(Records from a data source)
* * * * * * *

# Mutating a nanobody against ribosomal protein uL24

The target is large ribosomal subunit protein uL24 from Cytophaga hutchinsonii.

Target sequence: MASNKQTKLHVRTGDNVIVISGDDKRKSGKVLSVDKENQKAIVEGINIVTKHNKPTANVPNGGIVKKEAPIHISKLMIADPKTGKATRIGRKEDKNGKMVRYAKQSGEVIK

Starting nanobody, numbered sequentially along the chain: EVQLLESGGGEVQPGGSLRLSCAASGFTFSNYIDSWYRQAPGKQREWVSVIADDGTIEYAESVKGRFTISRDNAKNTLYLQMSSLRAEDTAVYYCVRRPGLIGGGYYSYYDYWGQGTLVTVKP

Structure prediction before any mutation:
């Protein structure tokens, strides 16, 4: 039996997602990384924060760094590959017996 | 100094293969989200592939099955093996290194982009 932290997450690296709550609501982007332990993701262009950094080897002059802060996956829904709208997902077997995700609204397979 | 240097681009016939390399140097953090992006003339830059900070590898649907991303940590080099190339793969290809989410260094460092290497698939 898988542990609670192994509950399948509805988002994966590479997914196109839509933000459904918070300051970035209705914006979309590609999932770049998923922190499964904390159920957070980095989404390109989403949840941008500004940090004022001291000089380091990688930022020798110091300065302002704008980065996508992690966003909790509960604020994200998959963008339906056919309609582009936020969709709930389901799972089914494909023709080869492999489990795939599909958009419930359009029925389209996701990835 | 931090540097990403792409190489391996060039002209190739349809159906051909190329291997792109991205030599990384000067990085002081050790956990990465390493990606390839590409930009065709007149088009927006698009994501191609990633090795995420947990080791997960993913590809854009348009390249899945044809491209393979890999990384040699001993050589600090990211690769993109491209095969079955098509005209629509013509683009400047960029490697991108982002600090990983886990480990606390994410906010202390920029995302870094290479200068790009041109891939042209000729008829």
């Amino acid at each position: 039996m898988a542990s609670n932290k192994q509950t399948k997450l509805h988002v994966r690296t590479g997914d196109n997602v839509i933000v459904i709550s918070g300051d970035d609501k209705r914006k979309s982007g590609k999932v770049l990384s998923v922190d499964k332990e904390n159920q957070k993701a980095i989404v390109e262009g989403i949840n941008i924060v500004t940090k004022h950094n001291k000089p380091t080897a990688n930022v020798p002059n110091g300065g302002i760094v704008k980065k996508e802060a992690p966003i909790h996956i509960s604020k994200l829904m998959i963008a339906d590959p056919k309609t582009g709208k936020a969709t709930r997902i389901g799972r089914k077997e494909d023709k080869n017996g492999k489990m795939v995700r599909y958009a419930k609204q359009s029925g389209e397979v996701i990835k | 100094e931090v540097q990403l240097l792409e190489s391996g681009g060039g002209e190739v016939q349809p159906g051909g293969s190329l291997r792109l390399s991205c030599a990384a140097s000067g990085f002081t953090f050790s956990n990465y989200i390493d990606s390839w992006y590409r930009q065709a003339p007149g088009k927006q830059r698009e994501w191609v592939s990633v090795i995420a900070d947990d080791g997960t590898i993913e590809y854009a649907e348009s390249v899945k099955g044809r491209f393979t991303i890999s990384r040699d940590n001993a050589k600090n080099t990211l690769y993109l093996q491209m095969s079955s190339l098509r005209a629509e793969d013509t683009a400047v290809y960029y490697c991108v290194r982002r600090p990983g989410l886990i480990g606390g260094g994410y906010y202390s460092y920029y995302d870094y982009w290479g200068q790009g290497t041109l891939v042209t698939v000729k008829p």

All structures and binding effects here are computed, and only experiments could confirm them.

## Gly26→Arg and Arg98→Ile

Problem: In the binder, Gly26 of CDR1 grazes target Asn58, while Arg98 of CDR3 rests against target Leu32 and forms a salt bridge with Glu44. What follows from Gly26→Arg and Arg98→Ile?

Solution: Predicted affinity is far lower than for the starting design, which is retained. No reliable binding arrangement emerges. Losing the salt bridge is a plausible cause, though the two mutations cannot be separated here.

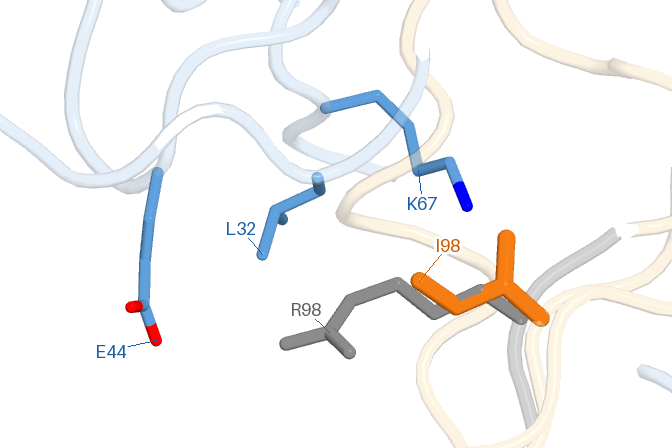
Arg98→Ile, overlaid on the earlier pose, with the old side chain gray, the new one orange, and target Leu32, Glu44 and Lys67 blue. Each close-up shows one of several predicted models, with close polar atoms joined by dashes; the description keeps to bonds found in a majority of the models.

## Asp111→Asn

* * * * * * *

** Work task **
Please give an exact copy of the lines above, beginning with the line containing "Starting nanobody, numbered" and running through the line containing "Structure prediction before", and of no other lines.

** Answer box **
Starting nanobody, numbered sequentially along the chain: EVQLLESGGGEVQPGGSLRLSCAASGFTFSNYIDSWYRQAPGKQREWVSVIADDGTIEYAESVKGRFTISRDNAKNTLYLQMSSLRAEDTAVYYCVRRPGLIGGGYYSYYDYWGQGTLVTVKP

Structure prediction before any mutation:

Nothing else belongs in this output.